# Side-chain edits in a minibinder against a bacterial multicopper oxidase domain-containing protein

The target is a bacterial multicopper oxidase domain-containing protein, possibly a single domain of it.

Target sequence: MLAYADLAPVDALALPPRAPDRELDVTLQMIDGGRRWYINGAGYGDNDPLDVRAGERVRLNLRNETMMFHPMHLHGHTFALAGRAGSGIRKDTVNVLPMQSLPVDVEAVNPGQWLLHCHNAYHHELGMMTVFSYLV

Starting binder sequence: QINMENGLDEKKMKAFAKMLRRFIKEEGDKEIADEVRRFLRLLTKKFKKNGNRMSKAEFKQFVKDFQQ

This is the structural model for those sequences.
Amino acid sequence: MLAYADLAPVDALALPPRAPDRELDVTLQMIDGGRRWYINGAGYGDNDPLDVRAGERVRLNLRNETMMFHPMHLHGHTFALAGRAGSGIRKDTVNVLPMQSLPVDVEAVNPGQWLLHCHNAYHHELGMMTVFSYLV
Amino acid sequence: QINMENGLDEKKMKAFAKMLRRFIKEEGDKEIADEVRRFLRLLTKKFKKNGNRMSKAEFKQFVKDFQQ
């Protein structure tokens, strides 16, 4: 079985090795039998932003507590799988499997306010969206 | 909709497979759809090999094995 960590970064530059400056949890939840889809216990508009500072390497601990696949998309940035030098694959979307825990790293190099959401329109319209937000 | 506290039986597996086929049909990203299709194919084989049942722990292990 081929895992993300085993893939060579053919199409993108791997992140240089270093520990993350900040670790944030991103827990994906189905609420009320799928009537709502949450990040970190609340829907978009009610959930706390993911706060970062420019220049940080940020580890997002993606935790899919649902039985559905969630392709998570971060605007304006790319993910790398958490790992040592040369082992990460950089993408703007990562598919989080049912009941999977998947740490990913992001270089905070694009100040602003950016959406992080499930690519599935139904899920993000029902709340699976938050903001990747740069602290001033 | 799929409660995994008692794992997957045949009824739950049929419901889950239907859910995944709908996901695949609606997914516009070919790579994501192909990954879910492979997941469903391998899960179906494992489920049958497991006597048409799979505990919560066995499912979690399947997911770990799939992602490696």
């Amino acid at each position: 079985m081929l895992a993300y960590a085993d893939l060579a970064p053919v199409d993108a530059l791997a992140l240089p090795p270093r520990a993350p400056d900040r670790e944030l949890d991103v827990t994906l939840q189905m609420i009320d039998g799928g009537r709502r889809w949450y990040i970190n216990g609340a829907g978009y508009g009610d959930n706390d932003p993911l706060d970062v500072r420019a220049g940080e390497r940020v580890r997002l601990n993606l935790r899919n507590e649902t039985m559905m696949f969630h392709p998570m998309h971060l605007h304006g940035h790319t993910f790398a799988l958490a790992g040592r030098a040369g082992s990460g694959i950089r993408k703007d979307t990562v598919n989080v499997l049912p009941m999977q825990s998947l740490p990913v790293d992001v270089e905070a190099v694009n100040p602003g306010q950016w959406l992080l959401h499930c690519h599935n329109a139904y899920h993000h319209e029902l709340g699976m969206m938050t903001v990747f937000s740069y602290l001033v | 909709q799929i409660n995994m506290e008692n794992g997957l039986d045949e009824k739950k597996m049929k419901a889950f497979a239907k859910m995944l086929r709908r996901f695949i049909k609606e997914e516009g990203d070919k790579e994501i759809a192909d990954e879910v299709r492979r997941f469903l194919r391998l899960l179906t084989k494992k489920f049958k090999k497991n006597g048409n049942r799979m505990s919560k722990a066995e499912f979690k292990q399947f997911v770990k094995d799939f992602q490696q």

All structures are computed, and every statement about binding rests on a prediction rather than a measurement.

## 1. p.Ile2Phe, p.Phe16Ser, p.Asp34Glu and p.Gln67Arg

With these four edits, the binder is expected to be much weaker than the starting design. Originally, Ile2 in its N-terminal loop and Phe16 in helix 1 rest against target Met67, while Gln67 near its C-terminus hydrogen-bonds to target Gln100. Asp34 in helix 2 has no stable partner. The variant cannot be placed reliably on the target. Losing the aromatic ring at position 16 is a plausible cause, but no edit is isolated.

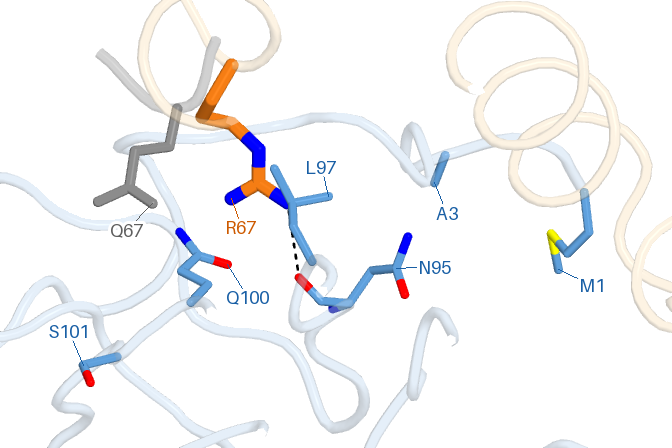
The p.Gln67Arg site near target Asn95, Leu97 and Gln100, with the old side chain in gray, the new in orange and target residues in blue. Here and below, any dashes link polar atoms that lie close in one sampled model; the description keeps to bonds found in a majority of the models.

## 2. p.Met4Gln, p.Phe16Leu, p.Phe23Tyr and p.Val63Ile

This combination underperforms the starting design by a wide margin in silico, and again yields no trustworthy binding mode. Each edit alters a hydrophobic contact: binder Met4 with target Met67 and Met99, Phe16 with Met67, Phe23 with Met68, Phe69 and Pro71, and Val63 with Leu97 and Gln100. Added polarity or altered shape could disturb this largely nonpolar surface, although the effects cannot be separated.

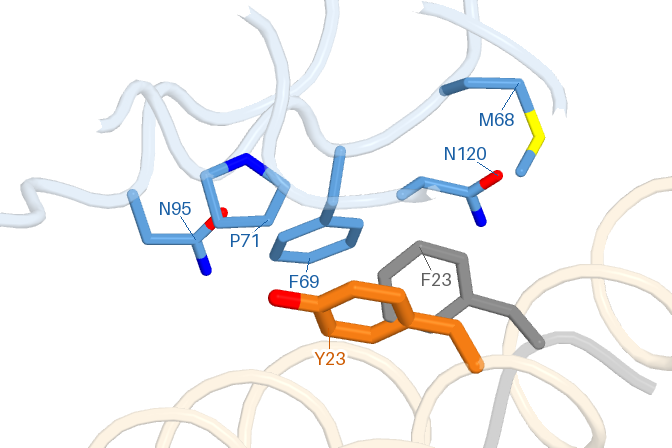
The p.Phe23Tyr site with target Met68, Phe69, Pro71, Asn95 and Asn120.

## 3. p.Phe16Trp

→ TASK STATEMENT
Using the records above, please repeat the line with "The p.Phe23Tyr site" and every line after it exactly, and give no other text.

→ EXERCISE SOLUTION
The p.Phe23Tyr site with target Met68, Phe69, Pro71, Asn95 and Asn120.

## 3. p.Phe16Trp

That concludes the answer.